In their study, the climate researchers write that biochemical variables, such as the partial pressure of CO2 and the pH value, would exhibit similar spatial patterns to those of the level of inorganic carbon dissolved in the water. Despite this, however, their local trends emerge from the background noise faster, after about 10 to 20 years in most regions, than is the case for inorganic carbon, for which it typically takes between 10 and 30 years to detect a clear signal on the local scale. On the assumption that the natural variations are constant, they suggest that future trends, which will presumably be stronger, will emerge even faster.

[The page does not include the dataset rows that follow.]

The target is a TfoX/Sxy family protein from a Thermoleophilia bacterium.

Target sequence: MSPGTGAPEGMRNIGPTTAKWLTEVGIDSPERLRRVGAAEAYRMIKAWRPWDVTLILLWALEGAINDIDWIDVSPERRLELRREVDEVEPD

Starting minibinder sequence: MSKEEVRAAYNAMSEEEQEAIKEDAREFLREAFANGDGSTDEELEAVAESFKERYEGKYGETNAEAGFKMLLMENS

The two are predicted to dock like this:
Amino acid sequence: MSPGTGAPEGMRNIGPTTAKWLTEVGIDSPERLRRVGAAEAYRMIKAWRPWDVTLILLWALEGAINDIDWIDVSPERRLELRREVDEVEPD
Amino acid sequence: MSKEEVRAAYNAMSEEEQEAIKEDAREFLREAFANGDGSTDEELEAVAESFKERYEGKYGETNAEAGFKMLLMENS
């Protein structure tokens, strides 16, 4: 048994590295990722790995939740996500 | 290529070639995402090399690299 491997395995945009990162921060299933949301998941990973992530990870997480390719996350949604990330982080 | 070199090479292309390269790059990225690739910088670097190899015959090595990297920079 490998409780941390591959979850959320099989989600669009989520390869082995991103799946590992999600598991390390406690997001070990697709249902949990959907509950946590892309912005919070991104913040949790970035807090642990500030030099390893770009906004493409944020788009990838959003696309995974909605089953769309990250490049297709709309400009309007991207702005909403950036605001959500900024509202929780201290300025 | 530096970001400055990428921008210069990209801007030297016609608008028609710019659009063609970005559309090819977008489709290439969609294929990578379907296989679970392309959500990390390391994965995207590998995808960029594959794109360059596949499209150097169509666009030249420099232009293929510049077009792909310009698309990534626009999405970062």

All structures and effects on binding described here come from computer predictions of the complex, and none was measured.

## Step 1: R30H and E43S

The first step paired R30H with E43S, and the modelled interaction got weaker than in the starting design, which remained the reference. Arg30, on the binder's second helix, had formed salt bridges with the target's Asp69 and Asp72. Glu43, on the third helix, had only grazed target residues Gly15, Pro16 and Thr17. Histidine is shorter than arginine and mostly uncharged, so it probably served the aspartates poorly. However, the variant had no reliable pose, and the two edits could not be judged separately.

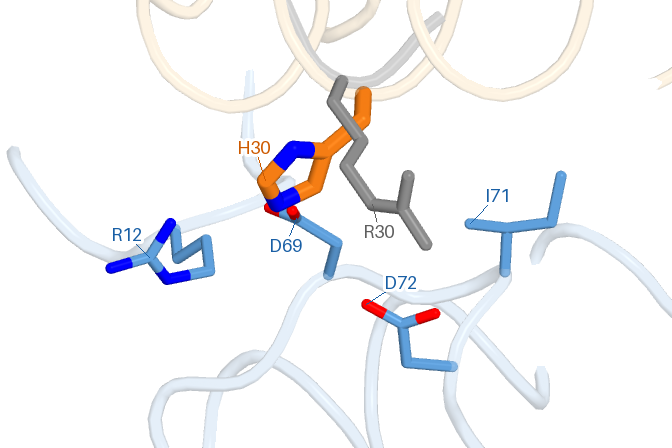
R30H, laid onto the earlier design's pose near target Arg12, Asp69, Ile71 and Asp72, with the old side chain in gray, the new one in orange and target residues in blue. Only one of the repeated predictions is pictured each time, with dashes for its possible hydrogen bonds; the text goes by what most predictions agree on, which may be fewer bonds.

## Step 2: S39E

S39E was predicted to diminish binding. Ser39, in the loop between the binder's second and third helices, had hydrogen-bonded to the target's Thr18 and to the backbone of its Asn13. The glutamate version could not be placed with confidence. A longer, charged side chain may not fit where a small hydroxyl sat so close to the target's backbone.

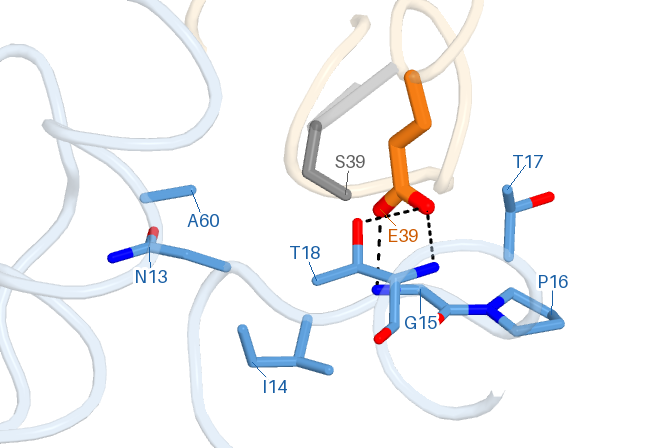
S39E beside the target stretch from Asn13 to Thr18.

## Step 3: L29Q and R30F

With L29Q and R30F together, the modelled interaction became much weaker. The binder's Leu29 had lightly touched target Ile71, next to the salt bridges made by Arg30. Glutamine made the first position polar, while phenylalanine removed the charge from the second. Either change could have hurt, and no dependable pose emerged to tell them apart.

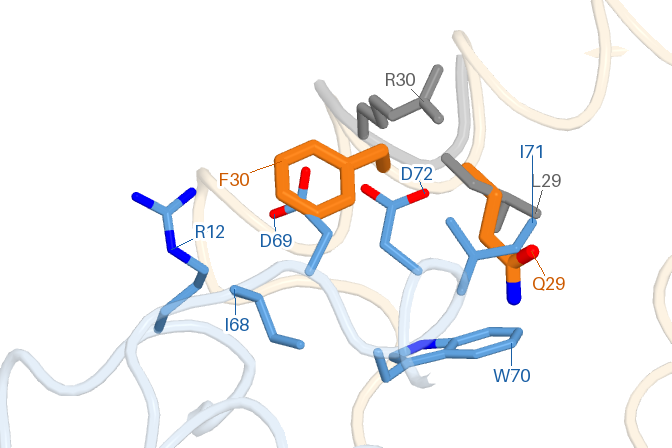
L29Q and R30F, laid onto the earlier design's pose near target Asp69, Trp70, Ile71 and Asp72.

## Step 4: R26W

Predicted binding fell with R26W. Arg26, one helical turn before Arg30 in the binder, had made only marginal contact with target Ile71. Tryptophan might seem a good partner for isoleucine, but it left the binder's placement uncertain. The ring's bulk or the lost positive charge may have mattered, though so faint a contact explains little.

Joos emphasises that the study shows once again how important it is to measure biogeochemical variables of this kind, as they are sensitive indicators that processes such as a falling pH value are occurring. Moreover, the study demonstrates that to distinguish between natural and anthropogenic signals requires regular measurements over very long periods of time – and this necessitates the development of more continuously operated measuring stations in our oceans.

Conservative estimate

“CO2 emissions have more than doubled since the 1970s and we have now reached a new record,” says Joos. Therefore, he says, the trends identified in this study covering the period from 1970 to 2000 are conservative estimates. Nevertheless, the results show that, in particular, the pH value stands out from the natural variations in the carbon cycle relatively quickly. Consequently, he says, there is a risk of this having adverse effects on marine ecosystems – for example, for coral reefs or fish whose ossicles are made of calcium carbonate. “CO2 remains in the atmosphere and the ocean for millennia, causing lasting disruptions to the climate system. If we want to limit man-made climate change and ocean acidification, we must reduce CO2 emissions,” says Joos.

Reference

Keller KM, Joos F & Raible CC: Time of emergence of trends in ocean biogeochemistry, Biogeosciences (2014), 11, 3647-3659, doi: 10.5194/bg-11-3647-2014.